The Na+/Ca2+ Exchanger 3 Is Functionally Coupled With the NaV1.6 Voltage-Gated Channel and Promotes an Endoplasmic Reticulum Ca2+ Refilling in a Transgenic Model of Alzheimer’s Disease

Abstract

The remodelling of neuronal ionic homeostasis by altered channels and transporters is a critical feature of the Alzheimer’s disease (AD) pathogenesis. Different reports converge on the concept that the Na+/Ca2+ exchanger (NCX), as one of the main regulators of Na+ and Ca2+ concentrations and signalling, could exert a neuroprotective role in AD. The activity of NCX has been found to be increased in AD brains, where it seemed to correlate with an increased neuronal survival. Moreover, the enhancement of the NCX3 currents (INCX) in primary neurons treated with the neurotoxic amyloid β 1–42 (Aβ1–42) oligomers prevented the endoplasmic reticulum (ER) stress and neuronal death. The present study has been designed to investigate any possible modulation of the INCX, the functional interaction between NCX and the NaV1.6 channel, and their impact on the Ca2+ homeostasis in a transgenic in vitro model of AD, the primary hippocampal neurons from the Tg2576 mouse, which overproduce the Aβ1–42 peptide. Electrophysiological studies, carried in the presence of siRNA and the isoform-selective NCX inhibitor KB-R7943, showed that the activity of a specific NCX isoform, NCX3, was upregulated in its reverse, Ca2+ influx mode of operation in the Tg2576 neurons. The enhanced NCX activity contributed, in turn, to increase the ER Ca2+ content, without affecting the cytosolic Ca2+ concentrations of the Tg2576 neurons. Interestingly, our experiments have also uncovered a functional coupling between NCX3 and the voltage-gated NaV1.6 channels. In particular, the increased NaV1.6 currents appeared to be responsible for the upregulation of the reverse mode of NCX3, since both TTX and the Streptomyces griseolus antibiotic anisomycin, by reducing the NaV1.6 currents, counteracted the increase of the INCX in the Tg2576 neurons.
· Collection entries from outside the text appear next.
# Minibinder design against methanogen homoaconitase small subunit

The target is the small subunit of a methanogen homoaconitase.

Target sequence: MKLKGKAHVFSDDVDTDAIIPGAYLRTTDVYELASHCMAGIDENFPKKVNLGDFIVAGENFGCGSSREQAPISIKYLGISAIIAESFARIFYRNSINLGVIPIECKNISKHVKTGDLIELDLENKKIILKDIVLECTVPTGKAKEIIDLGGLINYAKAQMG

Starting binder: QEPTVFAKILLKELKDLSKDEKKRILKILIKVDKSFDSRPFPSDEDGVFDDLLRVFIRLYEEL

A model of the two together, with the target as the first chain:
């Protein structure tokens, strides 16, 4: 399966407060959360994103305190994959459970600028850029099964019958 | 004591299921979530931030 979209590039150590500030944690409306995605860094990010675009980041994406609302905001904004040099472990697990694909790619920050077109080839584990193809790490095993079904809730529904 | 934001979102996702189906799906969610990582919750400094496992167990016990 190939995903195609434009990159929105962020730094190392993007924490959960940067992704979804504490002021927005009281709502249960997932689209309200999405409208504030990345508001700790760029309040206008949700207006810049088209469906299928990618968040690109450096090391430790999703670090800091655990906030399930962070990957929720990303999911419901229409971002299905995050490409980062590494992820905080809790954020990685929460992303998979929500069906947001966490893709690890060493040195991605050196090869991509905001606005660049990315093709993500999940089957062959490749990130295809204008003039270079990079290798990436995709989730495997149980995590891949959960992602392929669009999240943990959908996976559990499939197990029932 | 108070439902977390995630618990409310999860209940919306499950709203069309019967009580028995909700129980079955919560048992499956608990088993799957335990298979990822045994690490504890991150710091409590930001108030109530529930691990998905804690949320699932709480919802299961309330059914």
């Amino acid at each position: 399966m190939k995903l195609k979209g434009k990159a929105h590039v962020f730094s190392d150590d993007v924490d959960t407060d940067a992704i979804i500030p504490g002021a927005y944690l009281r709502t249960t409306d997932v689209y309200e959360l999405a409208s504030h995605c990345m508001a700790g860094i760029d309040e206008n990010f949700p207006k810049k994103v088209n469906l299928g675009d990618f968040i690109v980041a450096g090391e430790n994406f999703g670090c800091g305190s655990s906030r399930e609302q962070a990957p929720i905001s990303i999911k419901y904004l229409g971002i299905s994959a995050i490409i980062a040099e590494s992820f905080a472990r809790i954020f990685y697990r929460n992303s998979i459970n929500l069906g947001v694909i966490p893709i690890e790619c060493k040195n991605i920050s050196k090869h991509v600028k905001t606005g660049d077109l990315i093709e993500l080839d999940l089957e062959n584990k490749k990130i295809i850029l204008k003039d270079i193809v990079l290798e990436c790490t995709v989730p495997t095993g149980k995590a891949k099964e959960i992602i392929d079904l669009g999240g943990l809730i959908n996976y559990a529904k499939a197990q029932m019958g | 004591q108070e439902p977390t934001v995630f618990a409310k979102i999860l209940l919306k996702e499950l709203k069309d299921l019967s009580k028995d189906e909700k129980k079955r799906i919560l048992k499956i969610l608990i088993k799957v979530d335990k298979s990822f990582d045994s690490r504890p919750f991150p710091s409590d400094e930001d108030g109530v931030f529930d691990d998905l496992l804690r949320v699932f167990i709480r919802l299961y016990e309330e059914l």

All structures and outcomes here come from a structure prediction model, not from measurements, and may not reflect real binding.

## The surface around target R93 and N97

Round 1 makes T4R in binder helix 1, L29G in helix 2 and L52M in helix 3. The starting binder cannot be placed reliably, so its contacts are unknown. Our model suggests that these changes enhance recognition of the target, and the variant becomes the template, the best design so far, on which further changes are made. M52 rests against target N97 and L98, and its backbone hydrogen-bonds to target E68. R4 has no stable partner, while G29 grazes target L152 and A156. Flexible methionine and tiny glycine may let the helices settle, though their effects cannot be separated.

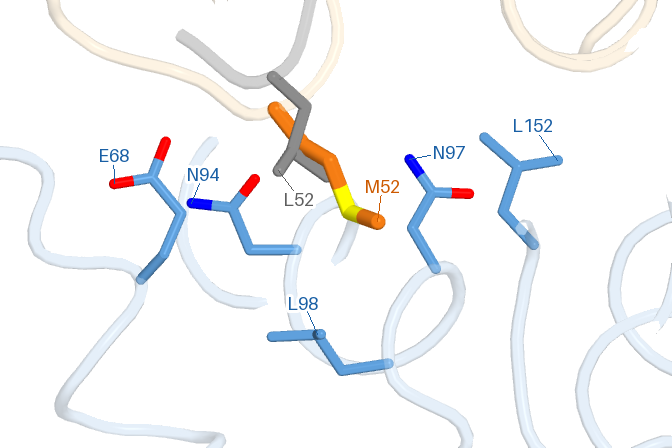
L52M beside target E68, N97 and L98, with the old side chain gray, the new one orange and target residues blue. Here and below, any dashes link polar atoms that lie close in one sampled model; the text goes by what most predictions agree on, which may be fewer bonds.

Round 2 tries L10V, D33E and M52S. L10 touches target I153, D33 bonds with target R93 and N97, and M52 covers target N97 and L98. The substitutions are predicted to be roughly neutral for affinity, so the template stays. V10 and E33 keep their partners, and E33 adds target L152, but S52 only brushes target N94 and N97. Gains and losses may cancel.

In agreement, our immunofluorescence analyses revealed that the NCX3/NaV1.6 co-expression was increased in the Tg2576 hippocampal neurons in comparison with the WT neurons. Collectively, these findings indicate that NCX3 might intervene in the Ca2+ remodelling occurring in the Tg2576 primary neurons thus emerging as a molecular target with a neuroprotective potential, and provide a new outcome of the NaV1.6 upregulation related to the modulation of the intracellular Ca2+ concentrations in AD neurons.